HOW TO COMPLETE THIS TASK ▸ Search the material for the string "contacts", then return every line where it is found.

TASK MATERIAL ▸

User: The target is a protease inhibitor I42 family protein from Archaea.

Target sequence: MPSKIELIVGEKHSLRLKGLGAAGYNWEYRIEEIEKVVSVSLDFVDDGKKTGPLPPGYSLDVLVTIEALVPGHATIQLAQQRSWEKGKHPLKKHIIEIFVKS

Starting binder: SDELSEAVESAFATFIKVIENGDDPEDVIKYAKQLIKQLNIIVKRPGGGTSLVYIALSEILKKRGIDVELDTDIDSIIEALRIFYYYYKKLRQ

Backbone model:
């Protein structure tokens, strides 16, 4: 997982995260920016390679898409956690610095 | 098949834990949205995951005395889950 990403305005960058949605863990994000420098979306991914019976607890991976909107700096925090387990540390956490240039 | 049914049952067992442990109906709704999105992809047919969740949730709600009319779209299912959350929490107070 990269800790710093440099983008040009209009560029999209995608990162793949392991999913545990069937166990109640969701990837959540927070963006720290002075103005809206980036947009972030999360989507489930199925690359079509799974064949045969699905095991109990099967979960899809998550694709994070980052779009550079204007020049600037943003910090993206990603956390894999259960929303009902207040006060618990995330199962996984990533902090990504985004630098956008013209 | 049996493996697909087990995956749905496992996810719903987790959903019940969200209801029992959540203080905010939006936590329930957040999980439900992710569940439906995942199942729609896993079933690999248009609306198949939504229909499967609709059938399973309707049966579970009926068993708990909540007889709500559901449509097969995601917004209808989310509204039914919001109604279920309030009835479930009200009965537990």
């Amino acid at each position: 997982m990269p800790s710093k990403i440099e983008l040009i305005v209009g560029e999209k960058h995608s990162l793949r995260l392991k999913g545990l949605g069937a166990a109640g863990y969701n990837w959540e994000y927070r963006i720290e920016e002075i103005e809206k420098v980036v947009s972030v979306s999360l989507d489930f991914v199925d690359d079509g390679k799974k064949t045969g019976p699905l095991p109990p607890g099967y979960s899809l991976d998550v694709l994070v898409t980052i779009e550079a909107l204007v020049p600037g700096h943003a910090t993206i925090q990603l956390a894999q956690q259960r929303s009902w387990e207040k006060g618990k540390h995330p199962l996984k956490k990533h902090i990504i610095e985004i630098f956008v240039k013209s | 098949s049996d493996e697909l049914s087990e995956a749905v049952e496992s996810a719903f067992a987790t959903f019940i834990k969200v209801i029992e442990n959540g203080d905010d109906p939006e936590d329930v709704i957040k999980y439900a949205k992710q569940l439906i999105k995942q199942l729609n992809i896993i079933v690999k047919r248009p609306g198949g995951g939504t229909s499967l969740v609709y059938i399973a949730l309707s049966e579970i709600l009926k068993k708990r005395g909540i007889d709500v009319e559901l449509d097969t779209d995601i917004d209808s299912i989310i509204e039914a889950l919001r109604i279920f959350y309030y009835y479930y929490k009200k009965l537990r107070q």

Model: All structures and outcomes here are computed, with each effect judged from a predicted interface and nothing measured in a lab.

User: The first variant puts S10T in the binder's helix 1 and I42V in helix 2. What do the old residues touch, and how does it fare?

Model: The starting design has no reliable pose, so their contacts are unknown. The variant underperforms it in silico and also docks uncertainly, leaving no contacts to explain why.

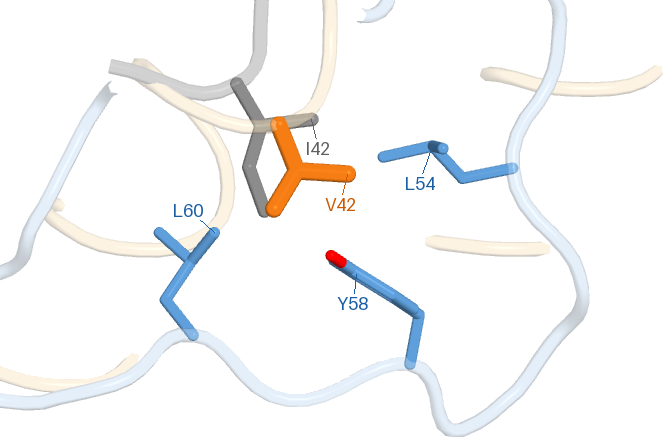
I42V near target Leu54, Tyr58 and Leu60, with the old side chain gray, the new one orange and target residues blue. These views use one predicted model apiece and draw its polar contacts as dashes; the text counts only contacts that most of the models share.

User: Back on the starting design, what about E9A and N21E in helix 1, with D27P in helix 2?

RESULT OF THIS EXERCISE ▸
Model: The starting design has no reliable pose, so their contacts are unknown. The variant underperforms it in silico and also docks uncertainly, leaving no contacts to explain why.
I42V near target Leu54, Tyr58 and Leu60, with the old side chain gray, the new one orange and target residues blue. These views use one predicted model apiece and draw its polar contacts as dashes; the text counts only contacts that most of the models share.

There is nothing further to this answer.